(SUPPLIED RECORDS begins)

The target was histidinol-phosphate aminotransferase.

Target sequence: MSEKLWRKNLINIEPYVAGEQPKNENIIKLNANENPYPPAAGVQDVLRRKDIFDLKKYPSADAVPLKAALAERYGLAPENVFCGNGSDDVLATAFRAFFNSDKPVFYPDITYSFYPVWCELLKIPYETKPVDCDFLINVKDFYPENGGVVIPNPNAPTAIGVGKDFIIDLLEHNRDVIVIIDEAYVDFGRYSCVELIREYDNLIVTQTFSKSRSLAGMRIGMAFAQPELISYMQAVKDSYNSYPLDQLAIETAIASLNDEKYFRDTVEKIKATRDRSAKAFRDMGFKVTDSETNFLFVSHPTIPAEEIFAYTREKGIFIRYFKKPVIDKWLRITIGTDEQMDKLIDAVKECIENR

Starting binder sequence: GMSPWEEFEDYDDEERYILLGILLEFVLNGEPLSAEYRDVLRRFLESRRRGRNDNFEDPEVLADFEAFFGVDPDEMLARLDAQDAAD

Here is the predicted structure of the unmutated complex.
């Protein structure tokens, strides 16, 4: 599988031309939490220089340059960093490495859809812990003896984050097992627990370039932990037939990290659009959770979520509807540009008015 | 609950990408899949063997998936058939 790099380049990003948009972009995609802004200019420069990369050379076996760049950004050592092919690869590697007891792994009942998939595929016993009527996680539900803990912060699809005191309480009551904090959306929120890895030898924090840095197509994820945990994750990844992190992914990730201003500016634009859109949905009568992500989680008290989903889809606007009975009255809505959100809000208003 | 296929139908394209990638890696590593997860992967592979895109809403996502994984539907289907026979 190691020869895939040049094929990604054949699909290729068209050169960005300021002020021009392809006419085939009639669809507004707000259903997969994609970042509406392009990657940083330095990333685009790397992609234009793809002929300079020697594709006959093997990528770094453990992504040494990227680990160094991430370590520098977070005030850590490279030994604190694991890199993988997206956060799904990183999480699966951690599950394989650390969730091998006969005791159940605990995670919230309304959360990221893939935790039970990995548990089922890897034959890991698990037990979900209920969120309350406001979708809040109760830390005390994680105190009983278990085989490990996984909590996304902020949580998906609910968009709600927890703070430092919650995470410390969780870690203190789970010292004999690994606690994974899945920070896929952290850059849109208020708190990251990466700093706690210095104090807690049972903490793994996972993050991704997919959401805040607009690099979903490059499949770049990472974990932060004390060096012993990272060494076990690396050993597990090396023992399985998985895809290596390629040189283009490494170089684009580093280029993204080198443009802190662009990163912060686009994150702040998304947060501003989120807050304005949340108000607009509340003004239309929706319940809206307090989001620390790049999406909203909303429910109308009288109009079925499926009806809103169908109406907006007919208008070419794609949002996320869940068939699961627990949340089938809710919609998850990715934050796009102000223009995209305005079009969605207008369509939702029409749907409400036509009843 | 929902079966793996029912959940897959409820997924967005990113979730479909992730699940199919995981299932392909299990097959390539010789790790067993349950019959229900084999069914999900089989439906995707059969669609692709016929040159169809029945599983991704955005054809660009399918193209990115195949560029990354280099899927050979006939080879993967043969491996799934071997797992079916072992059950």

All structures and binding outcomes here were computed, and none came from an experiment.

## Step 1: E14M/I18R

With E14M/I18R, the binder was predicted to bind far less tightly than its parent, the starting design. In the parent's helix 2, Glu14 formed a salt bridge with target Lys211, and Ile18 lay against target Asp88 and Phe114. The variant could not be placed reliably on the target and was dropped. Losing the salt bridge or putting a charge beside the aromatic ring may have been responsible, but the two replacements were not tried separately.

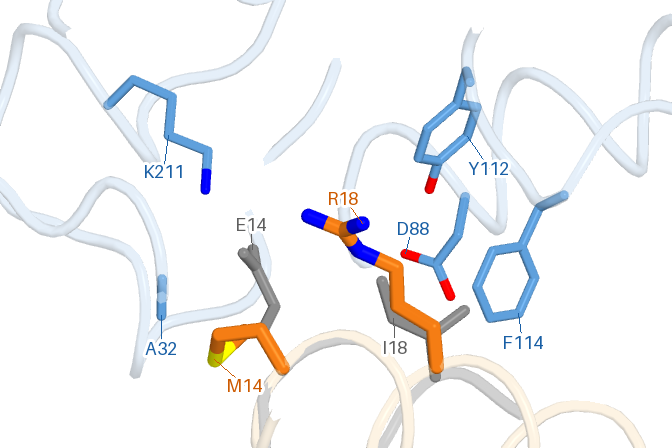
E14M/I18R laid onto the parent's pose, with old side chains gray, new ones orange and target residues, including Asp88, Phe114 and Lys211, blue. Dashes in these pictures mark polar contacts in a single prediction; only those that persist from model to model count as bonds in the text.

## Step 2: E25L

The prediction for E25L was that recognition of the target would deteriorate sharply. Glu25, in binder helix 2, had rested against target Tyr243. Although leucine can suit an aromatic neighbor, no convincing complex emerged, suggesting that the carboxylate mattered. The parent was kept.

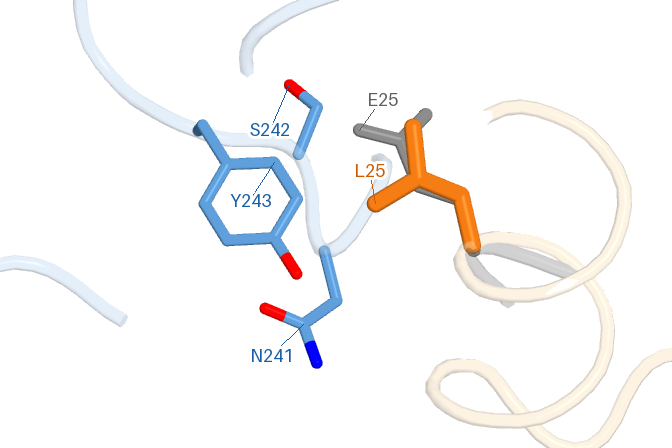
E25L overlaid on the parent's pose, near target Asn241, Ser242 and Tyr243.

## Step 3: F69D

(SUPPLIED RECORDS ends)

INSTRUCTIONS FOR THE TASK: Your reply should contain only the number of lines in the entries above with the word "binder".

RESPONSE AREA: 3